▶ **What you will do**
In the records that follow, find each line with "sequence" and pull it out.

Items from a data source:

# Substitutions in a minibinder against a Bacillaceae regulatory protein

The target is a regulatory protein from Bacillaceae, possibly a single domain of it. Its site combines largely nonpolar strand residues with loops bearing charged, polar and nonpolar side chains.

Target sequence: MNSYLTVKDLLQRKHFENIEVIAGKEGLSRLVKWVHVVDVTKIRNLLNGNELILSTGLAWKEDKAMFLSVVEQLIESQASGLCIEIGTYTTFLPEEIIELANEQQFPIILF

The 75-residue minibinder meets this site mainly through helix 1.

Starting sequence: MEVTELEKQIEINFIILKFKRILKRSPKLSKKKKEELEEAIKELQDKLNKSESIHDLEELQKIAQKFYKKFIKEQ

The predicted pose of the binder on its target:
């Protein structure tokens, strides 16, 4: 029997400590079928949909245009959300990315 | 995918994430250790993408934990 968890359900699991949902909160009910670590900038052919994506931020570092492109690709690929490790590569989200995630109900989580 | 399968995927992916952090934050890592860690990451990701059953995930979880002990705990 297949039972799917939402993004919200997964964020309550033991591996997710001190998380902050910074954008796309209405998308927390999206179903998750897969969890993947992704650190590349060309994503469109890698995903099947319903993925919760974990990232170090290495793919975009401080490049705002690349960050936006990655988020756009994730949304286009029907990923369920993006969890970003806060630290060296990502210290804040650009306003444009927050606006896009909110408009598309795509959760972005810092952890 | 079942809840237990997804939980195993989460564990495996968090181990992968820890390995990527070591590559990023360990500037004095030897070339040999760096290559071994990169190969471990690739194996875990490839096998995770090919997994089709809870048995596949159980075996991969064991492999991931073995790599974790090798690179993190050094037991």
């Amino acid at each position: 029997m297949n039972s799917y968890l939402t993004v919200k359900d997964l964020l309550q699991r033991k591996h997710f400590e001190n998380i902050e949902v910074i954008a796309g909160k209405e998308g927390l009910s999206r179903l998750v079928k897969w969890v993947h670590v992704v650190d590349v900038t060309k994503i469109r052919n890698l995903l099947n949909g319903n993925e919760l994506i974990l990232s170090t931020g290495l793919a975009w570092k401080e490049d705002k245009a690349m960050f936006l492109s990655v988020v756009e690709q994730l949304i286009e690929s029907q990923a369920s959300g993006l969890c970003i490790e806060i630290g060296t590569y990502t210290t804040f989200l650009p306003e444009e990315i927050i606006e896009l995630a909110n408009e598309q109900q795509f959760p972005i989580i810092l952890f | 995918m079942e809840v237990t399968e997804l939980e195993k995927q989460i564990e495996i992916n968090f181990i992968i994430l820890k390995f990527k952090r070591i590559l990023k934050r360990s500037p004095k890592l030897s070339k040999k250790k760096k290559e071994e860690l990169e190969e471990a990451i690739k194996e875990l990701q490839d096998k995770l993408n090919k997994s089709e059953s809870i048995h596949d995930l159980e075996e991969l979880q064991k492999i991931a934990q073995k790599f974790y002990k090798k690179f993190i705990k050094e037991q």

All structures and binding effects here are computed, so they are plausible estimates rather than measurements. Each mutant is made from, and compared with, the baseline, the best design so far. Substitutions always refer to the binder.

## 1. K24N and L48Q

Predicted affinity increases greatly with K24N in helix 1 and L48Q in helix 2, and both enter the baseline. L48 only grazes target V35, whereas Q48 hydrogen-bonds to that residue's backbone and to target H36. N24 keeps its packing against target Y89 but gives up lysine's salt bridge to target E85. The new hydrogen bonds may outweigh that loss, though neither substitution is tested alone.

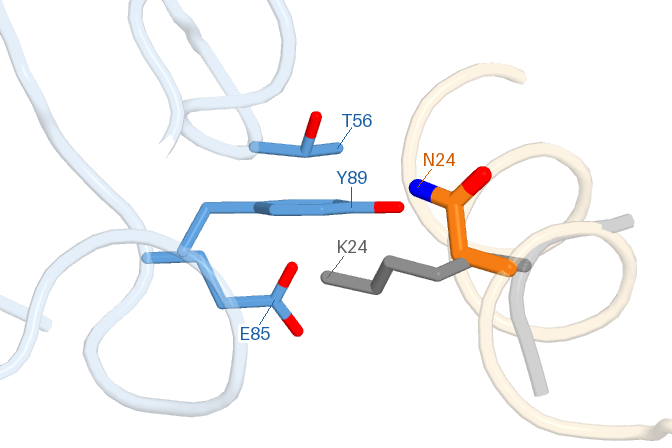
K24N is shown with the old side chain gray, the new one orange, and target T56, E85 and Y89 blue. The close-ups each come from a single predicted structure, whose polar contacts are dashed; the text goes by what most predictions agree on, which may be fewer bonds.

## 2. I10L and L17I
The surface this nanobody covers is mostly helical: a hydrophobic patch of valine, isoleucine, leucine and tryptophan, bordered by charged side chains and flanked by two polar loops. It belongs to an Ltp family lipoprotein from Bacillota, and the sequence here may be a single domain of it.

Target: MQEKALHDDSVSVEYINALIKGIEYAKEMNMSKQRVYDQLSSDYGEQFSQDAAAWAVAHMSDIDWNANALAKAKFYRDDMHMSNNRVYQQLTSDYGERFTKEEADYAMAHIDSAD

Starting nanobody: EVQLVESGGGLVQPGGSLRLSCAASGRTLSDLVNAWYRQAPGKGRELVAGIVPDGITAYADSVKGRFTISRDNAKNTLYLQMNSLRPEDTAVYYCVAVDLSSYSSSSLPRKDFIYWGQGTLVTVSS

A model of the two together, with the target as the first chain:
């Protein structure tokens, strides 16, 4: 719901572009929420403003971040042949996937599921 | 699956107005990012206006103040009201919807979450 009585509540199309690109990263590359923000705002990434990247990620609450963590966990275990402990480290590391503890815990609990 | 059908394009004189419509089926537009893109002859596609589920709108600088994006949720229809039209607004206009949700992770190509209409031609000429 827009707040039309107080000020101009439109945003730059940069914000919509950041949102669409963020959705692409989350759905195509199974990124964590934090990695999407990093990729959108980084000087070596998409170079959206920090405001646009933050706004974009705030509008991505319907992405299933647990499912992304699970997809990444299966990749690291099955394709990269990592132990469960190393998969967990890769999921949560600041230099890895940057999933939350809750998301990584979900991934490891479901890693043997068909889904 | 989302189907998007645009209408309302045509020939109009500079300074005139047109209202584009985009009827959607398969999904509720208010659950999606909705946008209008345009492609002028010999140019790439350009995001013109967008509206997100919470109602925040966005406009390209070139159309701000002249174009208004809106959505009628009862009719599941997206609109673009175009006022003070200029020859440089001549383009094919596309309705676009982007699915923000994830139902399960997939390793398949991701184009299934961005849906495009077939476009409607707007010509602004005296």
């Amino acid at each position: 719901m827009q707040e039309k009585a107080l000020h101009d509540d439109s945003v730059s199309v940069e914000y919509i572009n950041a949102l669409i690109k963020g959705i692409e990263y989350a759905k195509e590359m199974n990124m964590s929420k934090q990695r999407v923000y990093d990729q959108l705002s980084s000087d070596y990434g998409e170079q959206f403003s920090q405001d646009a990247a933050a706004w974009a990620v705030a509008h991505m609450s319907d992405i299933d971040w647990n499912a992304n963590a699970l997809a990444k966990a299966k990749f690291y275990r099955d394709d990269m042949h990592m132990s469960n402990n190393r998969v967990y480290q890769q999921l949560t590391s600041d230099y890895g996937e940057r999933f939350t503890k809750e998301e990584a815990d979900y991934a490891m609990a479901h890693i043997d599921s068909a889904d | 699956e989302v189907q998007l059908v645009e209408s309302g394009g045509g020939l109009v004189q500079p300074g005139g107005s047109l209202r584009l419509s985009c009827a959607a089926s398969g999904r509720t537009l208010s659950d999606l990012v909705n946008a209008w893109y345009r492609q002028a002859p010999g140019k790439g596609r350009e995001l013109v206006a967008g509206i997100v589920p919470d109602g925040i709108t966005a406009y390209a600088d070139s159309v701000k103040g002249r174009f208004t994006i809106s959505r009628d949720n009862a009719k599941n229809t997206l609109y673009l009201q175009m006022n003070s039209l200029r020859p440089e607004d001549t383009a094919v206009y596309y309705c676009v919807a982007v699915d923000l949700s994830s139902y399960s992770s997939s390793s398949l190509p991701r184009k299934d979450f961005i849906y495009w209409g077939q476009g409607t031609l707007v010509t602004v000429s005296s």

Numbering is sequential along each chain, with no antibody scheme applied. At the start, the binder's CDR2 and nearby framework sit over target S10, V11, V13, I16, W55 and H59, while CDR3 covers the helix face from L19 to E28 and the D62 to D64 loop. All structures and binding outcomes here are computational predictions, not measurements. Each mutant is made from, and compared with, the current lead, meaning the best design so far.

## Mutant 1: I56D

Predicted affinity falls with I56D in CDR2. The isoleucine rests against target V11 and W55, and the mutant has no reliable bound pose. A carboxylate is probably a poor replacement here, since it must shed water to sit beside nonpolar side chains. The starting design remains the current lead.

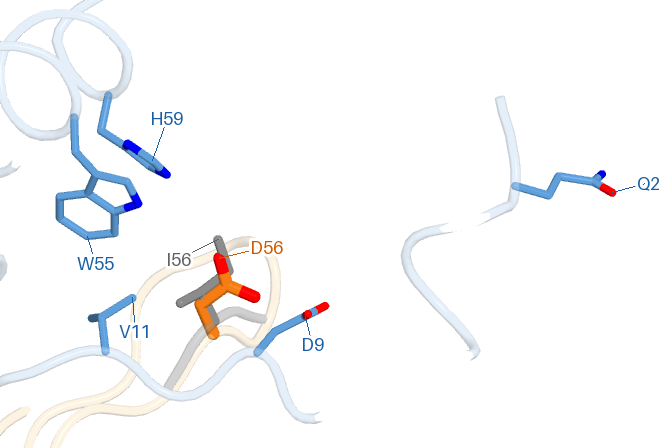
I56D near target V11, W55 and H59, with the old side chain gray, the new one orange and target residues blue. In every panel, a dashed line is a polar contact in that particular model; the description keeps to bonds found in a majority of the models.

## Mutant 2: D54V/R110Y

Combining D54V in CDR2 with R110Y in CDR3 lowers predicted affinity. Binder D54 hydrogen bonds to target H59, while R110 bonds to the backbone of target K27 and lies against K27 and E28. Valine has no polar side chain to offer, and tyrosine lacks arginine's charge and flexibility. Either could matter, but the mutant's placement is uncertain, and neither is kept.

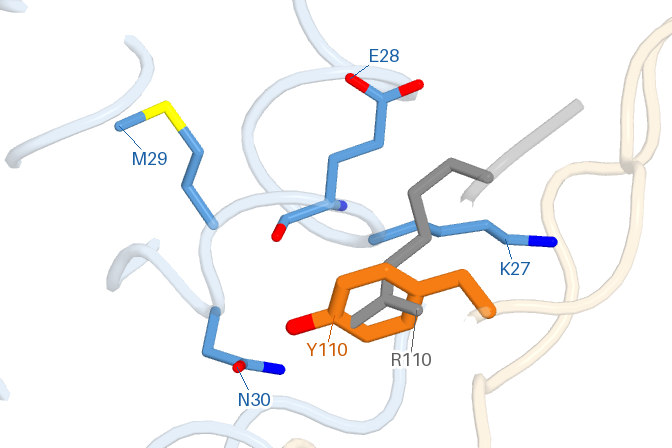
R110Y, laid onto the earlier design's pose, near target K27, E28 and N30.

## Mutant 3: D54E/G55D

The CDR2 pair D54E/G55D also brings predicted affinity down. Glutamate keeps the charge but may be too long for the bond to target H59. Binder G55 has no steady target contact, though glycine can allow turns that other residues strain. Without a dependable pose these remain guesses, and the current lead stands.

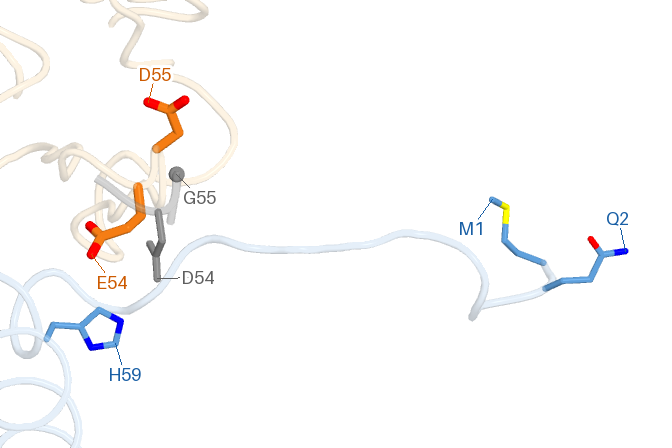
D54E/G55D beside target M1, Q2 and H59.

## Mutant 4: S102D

▶ **Your solution**
Target sequence: MNSYLTVKDLLQRKHFENIEVIAGKEGLSRLVKWVHVVDVTKIRNLLNGNELILSTGLAWKEDKAMFLSVVEQLIESQASGLCIEIGTYTTFLPEEIIELANEQQFPIILF
Starting sequence: MEVTELEKQIEINFIILKFKRILKRSPKLSKKKKEELEEAIKELQDKLNKSESIHDLEELQKIAQKFYKKFIKEQ
The surface this nanobody covers is mostly helical: a hydrophobic patch of valine, isoleucine, leucine and tryptophan, bordered by charged side chains and flanked by two polar loops. It belongs to an Ltp family lipoprotein from Bacillota, and the sequence here may be a single domain of it.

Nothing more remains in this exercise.